### Brief
Transcribe every line of the listing below without any deviation.

..........

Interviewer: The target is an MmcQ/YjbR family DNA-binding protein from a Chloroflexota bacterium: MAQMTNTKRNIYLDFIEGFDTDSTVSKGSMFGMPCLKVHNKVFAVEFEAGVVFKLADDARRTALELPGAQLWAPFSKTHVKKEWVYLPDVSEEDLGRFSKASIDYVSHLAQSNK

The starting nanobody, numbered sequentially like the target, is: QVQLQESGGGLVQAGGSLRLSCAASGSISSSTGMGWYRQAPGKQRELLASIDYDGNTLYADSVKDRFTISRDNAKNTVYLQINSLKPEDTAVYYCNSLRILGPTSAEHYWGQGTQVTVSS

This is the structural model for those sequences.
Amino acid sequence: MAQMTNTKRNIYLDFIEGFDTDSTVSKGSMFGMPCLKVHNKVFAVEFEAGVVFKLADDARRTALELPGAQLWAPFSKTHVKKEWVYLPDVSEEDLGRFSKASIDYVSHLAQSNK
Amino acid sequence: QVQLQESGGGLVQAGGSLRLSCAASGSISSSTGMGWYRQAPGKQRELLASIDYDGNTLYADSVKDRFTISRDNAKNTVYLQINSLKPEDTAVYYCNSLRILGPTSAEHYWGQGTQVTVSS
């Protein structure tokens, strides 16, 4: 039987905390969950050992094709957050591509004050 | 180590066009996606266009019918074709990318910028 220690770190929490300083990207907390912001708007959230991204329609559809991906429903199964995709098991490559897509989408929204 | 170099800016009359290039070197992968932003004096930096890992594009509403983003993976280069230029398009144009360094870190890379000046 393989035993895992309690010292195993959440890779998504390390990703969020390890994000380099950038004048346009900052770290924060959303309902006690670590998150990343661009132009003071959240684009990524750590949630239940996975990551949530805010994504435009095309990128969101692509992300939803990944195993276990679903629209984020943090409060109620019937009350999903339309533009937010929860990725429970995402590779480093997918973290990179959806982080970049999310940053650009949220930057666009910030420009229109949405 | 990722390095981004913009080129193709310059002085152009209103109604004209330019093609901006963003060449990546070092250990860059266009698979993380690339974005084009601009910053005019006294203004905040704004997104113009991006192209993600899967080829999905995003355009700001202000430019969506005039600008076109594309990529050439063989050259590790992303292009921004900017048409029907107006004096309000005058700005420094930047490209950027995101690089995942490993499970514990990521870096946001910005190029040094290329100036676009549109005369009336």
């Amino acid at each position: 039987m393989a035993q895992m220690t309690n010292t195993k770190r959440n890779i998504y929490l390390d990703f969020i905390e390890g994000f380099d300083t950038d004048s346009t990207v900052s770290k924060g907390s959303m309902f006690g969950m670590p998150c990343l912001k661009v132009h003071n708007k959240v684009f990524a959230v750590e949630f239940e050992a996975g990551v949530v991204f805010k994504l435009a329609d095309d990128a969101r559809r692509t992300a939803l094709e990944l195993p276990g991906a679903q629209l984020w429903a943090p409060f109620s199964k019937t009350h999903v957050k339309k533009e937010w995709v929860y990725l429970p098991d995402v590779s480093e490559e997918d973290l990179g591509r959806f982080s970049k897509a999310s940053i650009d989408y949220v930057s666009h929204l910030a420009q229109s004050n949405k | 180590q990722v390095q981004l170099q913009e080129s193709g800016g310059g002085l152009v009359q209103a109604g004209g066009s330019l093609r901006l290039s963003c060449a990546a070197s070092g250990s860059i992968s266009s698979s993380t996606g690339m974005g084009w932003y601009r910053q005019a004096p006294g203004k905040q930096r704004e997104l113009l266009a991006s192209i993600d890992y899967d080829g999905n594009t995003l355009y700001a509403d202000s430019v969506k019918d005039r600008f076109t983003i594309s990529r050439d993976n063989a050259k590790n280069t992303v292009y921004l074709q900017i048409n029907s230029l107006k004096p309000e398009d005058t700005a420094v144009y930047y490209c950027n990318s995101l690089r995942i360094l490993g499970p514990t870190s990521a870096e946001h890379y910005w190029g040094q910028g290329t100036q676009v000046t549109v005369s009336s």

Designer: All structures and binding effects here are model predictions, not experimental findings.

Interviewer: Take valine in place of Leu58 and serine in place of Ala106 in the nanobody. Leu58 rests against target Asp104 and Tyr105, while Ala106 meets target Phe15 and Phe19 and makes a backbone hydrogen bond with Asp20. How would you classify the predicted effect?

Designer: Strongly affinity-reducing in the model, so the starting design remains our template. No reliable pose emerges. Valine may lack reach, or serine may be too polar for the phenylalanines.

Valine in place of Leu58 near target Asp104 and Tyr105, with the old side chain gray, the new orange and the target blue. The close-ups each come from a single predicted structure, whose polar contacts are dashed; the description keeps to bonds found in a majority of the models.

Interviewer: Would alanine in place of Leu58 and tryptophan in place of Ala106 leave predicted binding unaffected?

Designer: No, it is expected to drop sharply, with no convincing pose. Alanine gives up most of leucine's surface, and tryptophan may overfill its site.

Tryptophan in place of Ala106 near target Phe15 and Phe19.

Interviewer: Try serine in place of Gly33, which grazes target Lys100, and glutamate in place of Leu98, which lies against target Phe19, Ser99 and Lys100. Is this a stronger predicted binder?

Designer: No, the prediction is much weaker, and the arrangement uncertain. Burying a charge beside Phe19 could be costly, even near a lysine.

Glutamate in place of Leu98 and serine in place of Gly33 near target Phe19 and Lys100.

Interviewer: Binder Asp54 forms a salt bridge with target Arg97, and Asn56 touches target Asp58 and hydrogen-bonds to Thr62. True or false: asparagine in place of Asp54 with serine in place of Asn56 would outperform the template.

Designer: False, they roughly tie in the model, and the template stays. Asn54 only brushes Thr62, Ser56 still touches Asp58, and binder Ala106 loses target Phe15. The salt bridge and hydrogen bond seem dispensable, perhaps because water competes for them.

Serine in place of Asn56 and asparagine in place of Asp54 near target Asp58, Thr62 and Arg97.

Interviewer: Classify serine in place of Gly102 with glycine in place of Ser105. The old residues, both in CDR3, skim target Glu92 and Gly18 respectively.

..........

### Finished exercise
Interviewer: The target is an MmcQ/YjbR family DNA-binding protein from a Chloroflexota bacterium: MAQMTNTKRNIYLDFIEGFDTDSTVSKGSMFGMPCLKVHNKVFAVEFEAGVVFKLADDARRTALELPGAQLWAPFSKTHVKKEWVYLPDVSEEDLGRFSKASIDYVSHLAQSNK

The starting nanobody, numbered sequentially like the target, is: QVQLQESGGGLVQAGGSLRLSCAASGSISSSTGMGWYRQAPGKQRELLASIDYDGNTLYADSVKDRFTISRDNAKNTVYLQINSLKPEDTAVYYCNSLRILGPTSAEHYWGQGTQVTVSS

This is the structural model for those sequences.
Amino acid sequence: MAQMTNTKRNIYLDFIEGFDTDSTVSKGSMFGMPCLKVHNKVFAVEFEAGVVFKLADDARRTALELPGAQLWAPFSKTHVKKEWVYLPDVSEEDLGRFSKASIDYVSHLAQSNK
Amino acid sequence: QVQLQESGGGLVQAGGSLRLSCAASGSISSSTGMGWYRQAPGKQRELLASIDYDGNTLYADSVKDRFTISRDNAKNTVYLQINSLKPEDTAVYYCNSLRILGPTSAEHYWGQGTQVTVSS
């Protein structure tokens, strides 16, 4: 039987905390969950050992094709957050591509004050 | 180590066009996606266009019918074709990318910028 220690770190929490300083990207907390912001708007959230991204329609559809991906429903199964995709098991490559897509989408929204 | 170099800016009359290039070197992968932003004096930096890992594009509403983003993976280069230029398009144009360094870190890379000046 393989035993895992309690010292195993959440890779998504390390990703969020390890994000380099950038004048346009900052770290924060959303309902006690670590998150990343661009132009003071959240684009990524750590949630239940996975990551949530805010994504435009095309990128969101692509992300939803990944195993276990679903629209984020943090409060109620019937009350999903339309533009937010929860990725429970995402590779480093997918973290990179959806982080970049999310940053650009949220930057666009910030420009229109949405 | 990722390095981004913009080129193709310059002085152009209103109604004209330019093609901006963003060449990546070092250990860059266009698979993380690339974005084009601009910053005019006294203004905040704004997104113009991006192209993600899967080829999905995003355009700001202000430019969506005039600008076109594309990529050439063989050259590790992303292009921004900017048409029907107006004096309000005058700005420094930047490209950027995101690089995942490993499970514990990521870096946001910005190029040094290329100036676009549109005369009336």
């Amino acid at each position: 039987m393989a035993q895992m220690t309690n010292t195993k770190r959440n890779i998504y929490l390390d990703f969020i905390e390890g994000f380099d300083t950038d004048s346009t990207v900052s770290k924060g907390s959303m309902f006690g969950m670590p998150c990343l912001k661009v132009h003071n708007k959240v684009f990524a959230v750590e949630f239940e050992a996975g990551v949530v991204f805010k994504l435009a329609d095309d990128a969101r559809r692509t992300a939803l094709e990944l195993p276990g991906a679903q629209l984020w429903a943090p409060f109620s199964k019937t009350h999903v957050k339309k533009e937010w995709v929860y990725l429970p098991d995402v590779s480093e490559e997918d973290l990179g591509r959806f982080s970049k897509a999310s940053i650009d989408y949220v930057s666009h929204l910030a420009q229109s004050n949405k | 180590q990722v390095q981004l170099q913009e080129s193709g800016g310059g002085l152009v009359q209103a109604g004209g066009s330019l093609r901006l290039s963003c060449a990546a070197s070092g250990s860059i992968s266009s698979s993380t996606g690339m974005g084009w932003y601009r910053q005019a004096p006294g203004k905040q930096r704004e997104l113009l266009a991006s192209i993600d890992y899967d080829g999905n594009t995003l355009y700001a509403d202000s430019v969506k019918d005039r600008f076109t983003i594309s990529r050439d993976n063989a050259k590790n280069t992303v292009y921004l074709q900017i048409n029907s230029l107006k004096p309000e398009d005058t700005a420094v144009y930047y490209c950027n990318s995101l690089r995942i360094l490993g499970p514990t870190s990521a870096e946001h890379y910005w190029g040094q910028g290329t100036q676009v000046t549109v005369s009336s």

Designer: All structures and binding effects here are model predictions, not experimental findings.

Interviewer: Take valine in place of Leu58 and serine in place of Ala106 in the nanobody. Leu58 rests against target Asp104 and Tyr105, while Ala106 meets target Phe15 and Phe19 and makes a backbone hydrogen bond with Asp20. How would you classify the predicted effect?

Designer: Strongly affinity-reducing in the model, so the starting design remains our template. No reliable pose emerges. Valine may lack reach, or serine may be too polar for the phenylalanines.

Valine in place of Leu58 near target Asp104 and Tyr105, with the old side chain gray, the new orange and the target blue. The close-ups each come from a single predicted structure, whose polar contacts are dashed; the description keeps to bonds found in a majority of the models.

Interviewer: Would alanine in place of Leu58 and tryptophan in place of Ala106 leave predicted binding unaffected?

Designer: No, it is expected to drop sharply, with no convincing pose. Alanine gives up most of leucine's surface, and tryptophan may overfill its site.

Tryptophan in place of Ala106 near target Phe15 and Phe19.

Interviewer: Try serine in place of Gly33, which grazes target Lys100, and glutamate in place of Leu98, which lies against target Phe19, Ser99 and Lys100. Is this a stronger predicted binder?

Designer: No, the prediction is much weaker, and the arrangement uncertain. Burying a charge beside Phe19 could be costly, even near a lysine.

Glutamate in place of Leu98 and serine in place of Gly33 near target Phe19 and Lys100.

Interviewer: Binder Asp54 forms a salt bridge with target Arg97, and Asn56 touches target Asp58 and hydrogen-bonds to Thr62. True or false: asparagine in place of Asp54 with serine in place of Asn56 would outperform the template.

Designer: False, they roughly tie in the model, and the template stays. Asn54 only brushes Thr62, Ser56 still touches Asp58, and binder Ala106 loses target Phe15. The salt bridge and hydrogen bond seem dispensable, perhaps because water competes for them.

Serine in place of Asn56 and asparagine in place of Asp54 near target Asp58, Thr62 and Arg97.

Interviewer: Classify serine in place of Gly102 with glycine in place of Ser105. The old residues, both in CDR3, skim target Glu92 and Gly18 respectively.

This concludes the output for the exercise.